俞桥桥哪里睡得着,她挠了挠乔以楚的下巴,很小声地问:“乔以楚,你是什么时候喜欢我的?”

这个问题在四年前她就问过,但是并没有得到一个确切的答案。

乔以楚“嗯”了一声,“很久之前。”

“很久是多久?肯定没我久。”俞桥桥嘟囔道。

一想到这个,她就经常怀疑自己是不是太随便了点。

“你是两见钟情的话,那我就是一见钟情吧。”乔以楚睁开眼,认真道。

“什么叫“吧”啊?你变成肯定句。”俞桥桥不满道。

乔以楚将她的碎发向后理了理:“第二次见面的那天,本来是约了陈哥接我的,但是看到你之后,我就莫名其妙地让他先走了。”

俞桥桥听他说到这里,兴奋地向他靠了靠:“真的?!”

乔以楚嘴角一弯,继续说道:“真的。在我无尽的昏暗生活里,你的出现像一束光,打破了它原有的死寂。你每次敲我家门的时候,喊我名字的时候,茑萝花盛开的时候,对我来说都无异于一次重生。”

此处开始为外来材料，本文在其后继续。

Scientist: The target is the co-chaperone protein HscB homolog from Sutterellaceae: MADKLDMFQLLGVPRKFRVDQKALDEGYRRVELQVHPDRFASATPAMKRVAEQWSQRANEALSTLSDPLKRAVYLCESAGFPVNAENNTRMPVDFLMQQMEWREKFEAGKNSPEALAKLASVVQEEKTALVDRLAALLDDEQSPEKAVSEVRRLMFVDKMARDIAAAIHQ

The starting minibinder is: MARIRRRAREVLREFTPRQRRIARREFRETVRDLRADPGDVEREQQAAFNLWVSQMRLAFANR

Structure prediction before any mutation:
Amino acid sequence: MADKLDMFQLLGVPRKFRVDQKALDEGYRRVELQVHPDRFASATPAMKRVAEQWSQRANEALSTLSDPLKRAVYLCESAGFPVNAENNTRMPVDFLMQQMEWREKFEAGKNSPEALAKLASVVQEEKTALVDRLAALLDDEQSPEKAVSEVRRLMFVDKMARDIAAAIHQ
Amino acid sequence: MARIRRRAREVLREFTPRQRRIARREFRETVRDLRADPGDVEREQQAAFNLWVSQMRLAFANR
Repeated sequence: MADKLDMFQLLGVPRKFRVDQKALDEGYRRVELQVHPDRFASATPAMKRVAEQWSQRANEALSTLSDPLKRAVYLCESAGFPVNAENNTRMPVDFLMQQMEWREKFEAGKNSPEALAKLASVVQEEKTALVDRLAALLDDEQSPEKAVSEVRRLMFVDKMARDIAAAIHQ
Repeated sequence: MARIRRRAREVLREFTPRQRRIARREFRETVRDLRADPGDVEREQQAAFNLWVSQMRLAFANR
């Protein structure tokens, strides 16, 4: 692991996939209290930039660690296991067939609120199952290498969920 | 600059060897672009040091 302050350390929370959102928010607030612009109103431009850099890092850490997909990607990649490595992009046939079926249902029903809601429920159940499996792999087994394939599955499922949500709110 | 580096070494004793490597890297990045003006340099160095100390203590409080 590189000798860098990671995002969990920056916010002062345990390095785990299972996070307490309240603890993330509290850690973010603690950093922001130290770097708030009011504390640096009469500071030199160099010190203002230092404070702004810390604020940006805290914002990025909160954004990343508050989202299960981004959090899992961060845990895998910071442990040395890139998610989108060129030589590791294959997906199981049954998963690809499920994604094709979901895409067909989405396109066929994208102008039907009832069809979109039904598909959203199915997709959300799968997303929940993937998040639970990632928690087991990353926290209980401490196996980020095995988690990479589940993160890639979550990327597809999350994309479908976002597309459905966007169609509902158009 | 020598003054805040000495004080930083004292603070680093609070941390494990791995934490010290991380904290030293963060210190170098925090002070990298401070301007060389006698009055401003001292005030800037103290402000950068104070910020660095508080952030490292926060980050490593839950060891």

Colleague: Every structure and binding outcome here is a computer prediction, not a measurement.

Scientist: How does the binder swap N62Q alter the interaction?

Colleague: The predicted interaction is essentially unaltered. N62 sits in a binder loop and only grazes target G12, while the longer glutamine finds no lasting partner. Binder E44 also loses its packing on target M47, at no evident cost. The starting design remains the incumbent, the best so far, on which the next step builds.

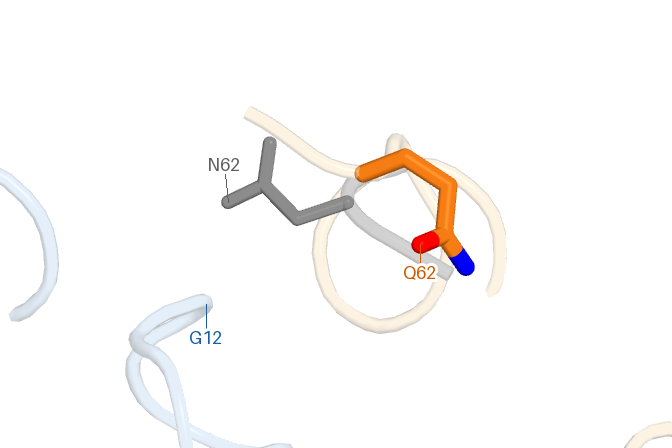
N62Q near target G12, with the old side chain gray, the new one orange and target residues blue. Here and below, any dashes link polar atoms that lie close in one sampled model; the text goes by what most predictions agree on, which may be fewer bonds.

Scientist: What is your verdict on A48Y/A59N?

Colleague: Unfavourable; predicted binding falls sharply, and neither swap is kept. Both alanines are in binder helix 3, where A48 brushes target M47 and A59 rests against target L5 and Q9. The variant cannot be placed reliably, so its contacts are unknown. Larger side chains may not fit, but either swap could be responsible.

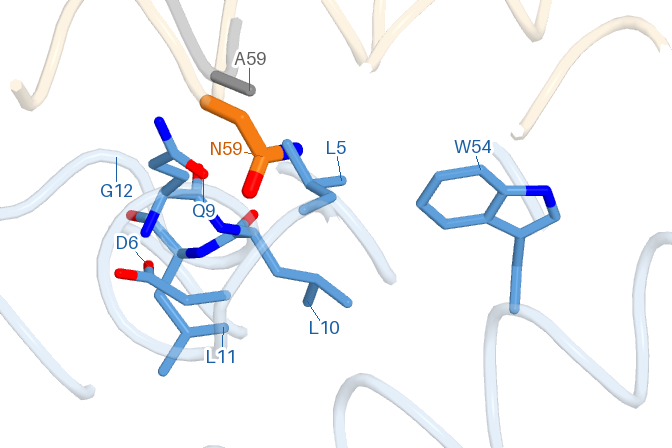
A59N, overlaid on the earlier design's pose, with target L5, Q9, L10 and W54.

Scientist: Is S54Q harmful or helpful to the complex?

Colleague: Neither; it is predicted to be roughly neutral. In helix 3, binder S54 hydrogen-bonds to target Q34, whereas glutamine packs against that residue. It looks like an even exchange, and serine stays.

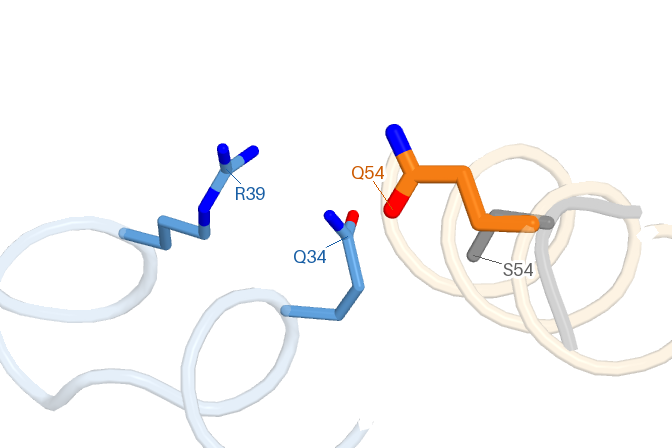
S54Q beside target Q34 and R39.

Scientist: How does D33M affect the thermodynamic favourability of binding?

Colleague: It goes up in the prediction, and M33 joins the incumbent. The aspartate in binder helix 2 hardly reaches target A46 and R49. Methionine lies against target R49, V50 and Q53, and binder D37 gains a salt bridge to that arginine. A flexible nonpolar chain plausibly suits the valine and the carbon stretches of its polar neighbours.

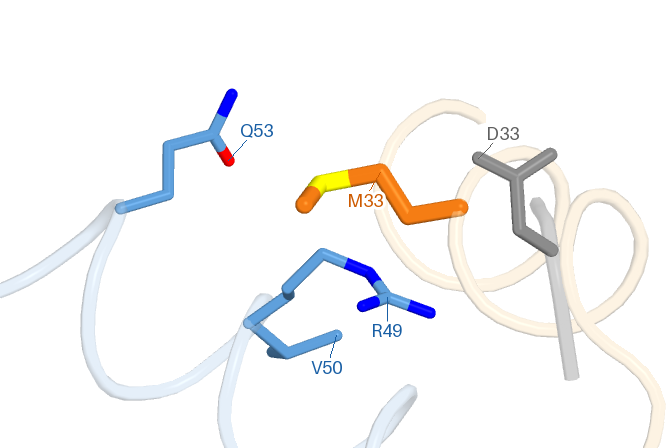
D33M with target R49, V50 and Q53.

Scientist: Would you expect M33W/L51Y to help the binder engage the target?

“我这么厉害的吗?”俞桥桥又摸摸他的下巴,眼眶已经不知不觉地红了。

“嗯,比我说的厉害多了,厉害到我不敢去回应你明目张胆的喜欢,我害怕真实的自己会让你失望,更害怕自己根本给不了你幸福,所以我挣扎了很久。我有时候就想,要是我不要那么糟糕就好了,要是我和你一样有勇气就好了,可是已经太晚了桥桥。”乔以楚说着,嗓子仿佛被堵上了棉花。

他爱她,爱得恨不得把所有的给她,可是怎么都觉得不够。

俞桥桥捂住他的嘴:“乔以楚,不管是四年前的你还是现在的你,都不糟糕,都是我一眼看见就会喜欢上的,唯一的人。而且我眼光很挑的,被我看上,你根本不知道自己多有魅力!”

乔以楚笑出声来,往前一凑,吻了她的掌心。

俞桥桥震惊地往后一撤,又钻进他的怀里。

说起从前,乔以楚似乎有很多话要说。他说到茑萝花最喜欢的肥料,说到2101的阳台上每年夏天都会有蝉飞进去,还说到她之前支教的班级里有个叫小呈的男孩子被市一中破格录取……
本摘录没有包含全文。